Gov. M. Jodi Rell today said she is drafting a legislative plan to distribute $25 million in federal funds to help communities around the state deal with the foreclosure crisis.
The state plans to distribute much of the funds from the federal Housing and Economic Recovery Act of 2008 to the largest municipalities – Hartford, New Haven, Waterbury, Bridgeport, Meriden and New Britain – while about $2.1 million is being made available to assist smaller communities, including many hard-hit towns in eastern Connecticut.
Rell has also asked that rules for the federal Small Cities Community Development Block Grant Program be modified for the next two federal fiscal years so that additional funding can be diverted to smaller communities needing to cope with foreclosures.
“Connecticut has so far been relatively fortunate – we have not seen the disastrous decline in real estate prices the communities in places like New York and California have faced,” Rell said. “But we will take no chances.”
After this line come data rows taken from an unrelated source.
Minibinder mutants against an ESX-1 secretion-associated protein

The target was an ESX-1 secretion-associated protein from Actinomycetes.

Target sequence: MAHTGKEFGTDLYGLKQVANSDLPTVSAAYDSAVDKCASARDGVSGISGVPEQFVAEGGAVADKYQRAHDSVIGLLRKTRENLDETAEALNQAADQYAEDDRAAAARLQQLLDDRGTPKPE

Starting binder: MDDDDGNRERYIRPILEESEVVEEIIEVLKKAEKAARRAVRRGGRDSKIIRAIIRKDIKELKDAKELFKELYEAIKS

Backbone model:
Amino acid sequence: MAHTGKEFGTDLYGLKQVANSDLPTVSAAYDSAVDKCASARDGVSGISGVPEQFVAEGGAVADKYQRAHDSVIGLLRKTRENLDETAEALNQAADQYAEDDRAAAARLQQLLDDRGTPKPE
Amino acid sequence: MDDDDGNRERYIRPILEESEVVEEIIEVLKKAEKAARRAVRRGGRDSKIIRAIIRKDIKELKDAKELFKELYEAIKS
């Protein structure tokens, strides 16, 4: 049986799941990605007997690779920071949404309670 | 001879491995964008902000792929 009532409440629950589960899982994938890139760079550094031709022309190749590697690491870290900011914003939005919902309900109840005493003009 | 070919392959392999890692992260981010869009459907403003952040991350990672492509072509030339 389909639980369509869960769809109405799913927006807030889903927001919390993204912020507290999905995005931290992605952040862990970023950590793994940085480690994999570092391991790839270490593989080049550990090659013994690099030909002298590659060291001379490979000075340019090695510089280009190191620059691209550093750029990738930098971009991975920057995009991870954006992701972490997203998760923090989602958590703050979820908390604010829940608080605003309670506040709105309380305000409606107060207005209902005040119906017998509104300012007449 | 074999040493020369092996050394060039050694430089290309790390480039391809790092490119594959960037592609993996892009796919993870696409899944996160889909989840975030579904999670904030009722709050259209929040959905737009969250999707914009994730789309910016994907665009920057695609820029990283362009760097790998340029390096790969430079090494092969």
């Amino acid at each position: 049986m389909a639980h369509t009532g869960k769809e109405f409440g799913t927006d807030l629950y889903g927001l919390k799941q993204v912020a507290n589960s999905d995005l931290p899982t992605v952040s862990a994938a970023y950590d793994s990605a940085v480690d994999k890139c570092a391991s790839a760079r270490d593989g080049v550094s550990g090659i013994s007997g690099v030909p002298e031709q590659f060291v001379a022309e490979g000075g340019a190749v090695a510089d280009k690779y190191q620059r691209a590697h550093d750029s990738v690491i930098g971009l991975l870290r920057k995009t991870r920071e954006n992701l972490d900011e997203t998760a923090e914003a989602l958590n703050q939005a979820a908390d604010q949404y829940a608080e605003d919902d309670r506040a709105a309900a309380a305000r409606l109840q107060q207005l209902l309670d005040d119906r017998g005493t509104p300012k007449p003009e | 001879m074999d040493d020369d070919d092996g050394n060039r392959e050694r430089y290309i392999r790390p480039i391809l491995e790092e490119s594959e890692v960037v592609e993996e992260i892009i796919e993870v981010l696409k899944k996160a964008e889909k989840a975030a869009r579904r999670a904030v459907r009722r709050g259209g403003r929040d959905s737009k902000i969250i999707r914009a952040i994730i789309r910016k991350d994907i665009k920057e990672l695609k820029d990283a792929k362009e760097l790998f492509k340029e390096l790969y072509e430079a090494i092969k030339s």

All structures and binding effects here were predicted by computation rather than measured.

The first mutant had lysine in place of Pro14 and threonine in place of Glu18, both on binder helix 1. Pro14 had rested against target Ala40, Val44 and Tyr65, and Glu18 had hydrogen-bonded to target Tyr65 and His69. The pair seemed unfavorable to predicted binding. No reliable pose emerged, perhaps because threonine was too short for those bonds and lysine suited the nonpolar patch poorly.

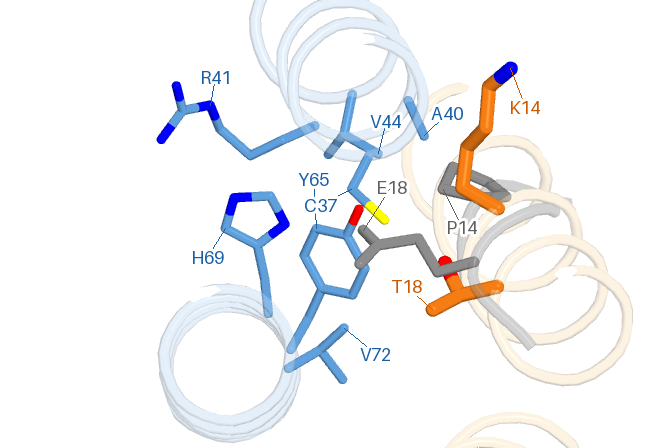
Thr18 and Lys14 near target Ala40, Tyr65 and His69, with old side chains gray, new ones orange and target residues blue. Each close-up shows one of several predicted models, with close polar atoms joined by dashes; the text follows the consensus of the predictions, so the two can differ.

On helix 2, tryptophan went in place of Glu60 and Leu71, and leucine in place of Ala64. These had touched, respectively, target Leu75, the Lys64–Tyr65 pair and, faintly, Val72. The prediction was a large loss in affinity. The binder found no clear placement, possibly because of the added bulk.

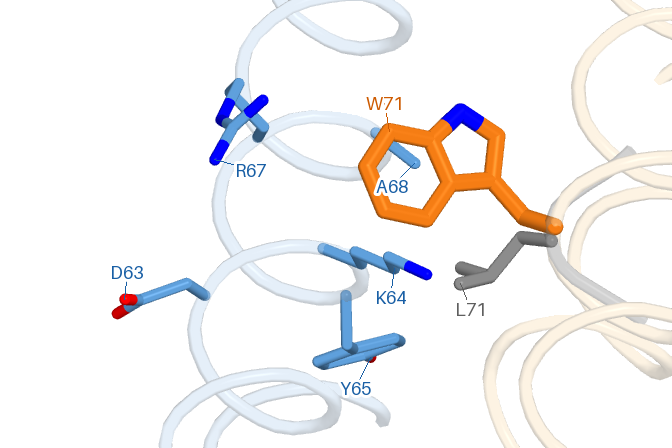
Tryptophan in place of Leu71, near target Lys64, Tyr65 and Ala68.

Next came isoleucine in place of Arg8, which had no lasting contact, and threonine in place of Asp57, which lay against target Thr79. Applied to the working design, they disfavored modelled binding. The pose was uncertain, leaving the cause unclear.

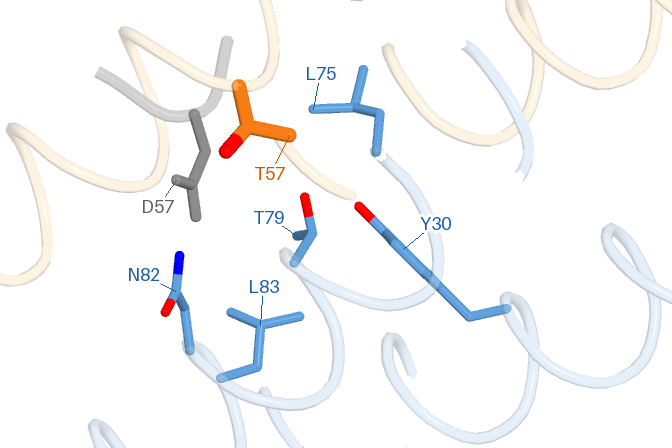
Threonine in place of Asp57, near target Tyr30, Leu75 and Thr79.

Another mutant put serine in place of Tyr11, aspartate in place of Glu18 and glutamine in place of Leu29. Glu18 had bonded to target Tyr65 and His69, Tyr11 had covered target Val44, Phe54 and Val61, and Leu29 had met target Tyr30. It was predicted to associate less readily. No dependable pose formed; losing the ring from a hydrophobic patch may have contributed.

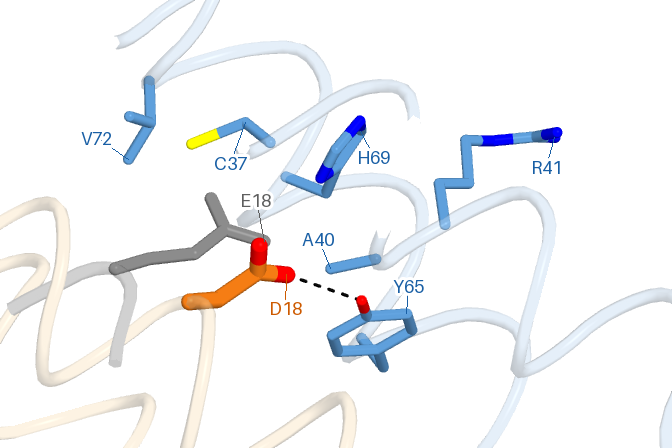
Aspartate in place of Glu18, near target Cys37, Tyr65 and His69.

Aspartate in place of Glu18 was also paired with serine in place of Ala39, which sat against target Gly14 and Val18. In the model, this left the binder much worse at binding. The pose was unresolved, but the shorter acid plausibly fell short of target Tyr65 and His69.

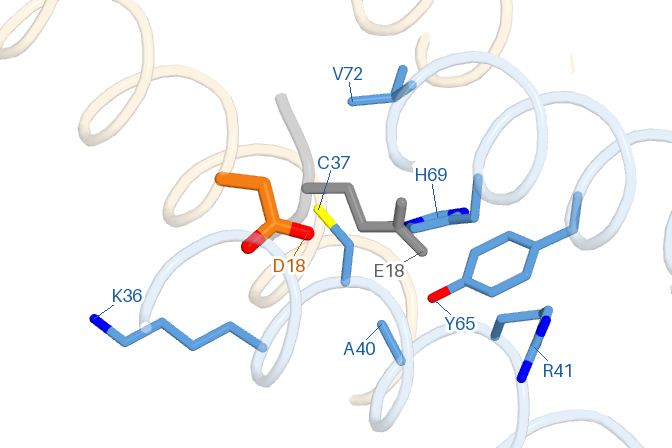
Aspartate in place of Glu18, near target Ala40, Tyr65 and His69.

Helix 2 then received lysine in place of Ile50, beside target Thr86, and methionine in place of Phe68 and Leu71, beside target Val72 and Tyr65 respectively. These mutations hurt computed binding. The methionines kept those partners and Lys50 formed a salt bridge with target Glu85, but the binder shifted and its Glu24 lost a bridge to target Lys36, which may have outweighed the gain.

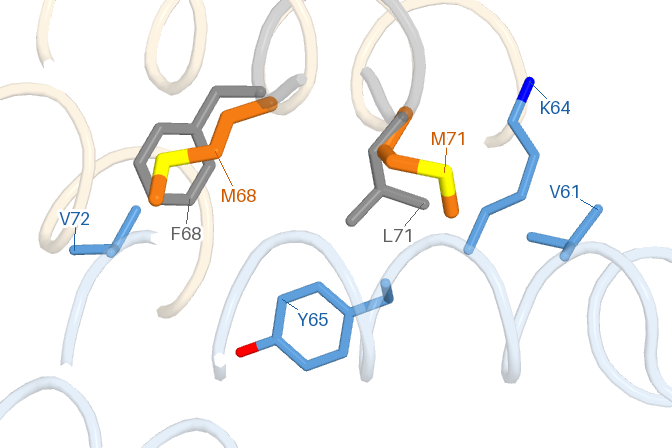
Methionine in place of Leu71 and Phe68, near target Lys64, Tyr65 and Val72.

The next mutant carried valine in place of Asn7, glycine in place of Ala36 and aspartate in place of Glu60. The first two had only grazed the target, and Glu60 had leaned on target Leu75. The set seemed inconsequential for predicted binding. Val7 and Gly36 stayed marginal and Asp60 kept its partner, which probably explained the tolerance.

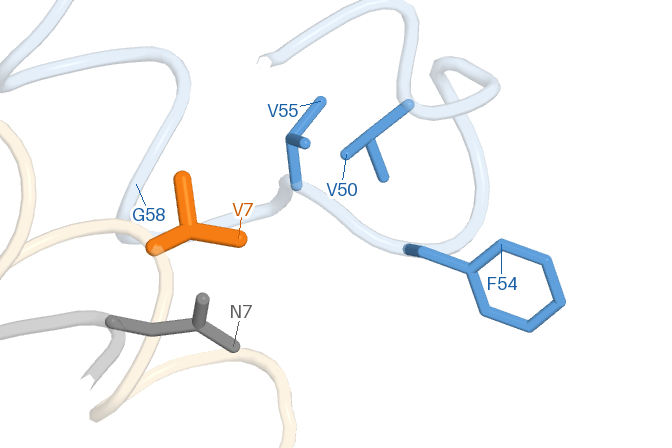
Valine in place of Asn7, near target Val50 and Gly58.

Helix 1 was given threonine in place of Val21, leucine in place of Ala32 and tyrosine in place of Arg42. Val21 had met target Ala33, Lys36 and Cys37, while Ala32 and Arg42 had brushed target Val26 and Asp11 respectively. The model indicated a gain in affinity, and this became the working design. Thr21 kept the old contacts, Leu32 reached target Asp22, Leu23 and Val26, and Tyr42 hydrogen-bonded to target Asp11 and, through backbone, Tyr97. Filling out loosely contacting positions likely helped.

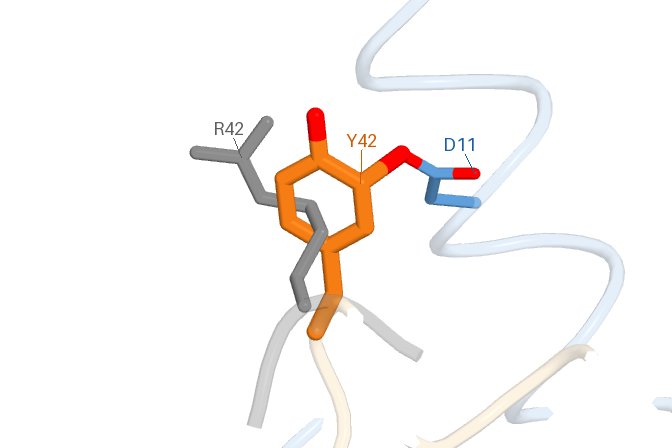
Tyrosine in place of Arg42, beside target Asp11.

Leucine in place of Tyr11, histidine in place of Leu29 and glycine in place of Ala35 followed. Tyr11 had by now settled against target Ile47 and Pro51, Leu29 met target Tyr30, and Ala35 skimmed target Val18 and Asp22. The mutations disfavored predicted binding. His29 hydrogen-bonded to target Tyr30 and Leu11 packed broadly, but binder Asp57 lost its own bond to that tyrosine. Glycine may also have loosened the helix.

Rell’s proposal includes a six-month moratorium on all foreclosures – during which homeowners would be required to continue paying interest and taxes – and a mandatory, 60-day mediation period on all contested foreclosures, according to a statement issued today from her office. Under current law, mediation is optional.
As a safeguard for renters, owners of properties with five or fewer rental units will be required to notify tenants within seven days of receiving a notice of foreclosure or filing for protection from creditors under bankruptcy laws.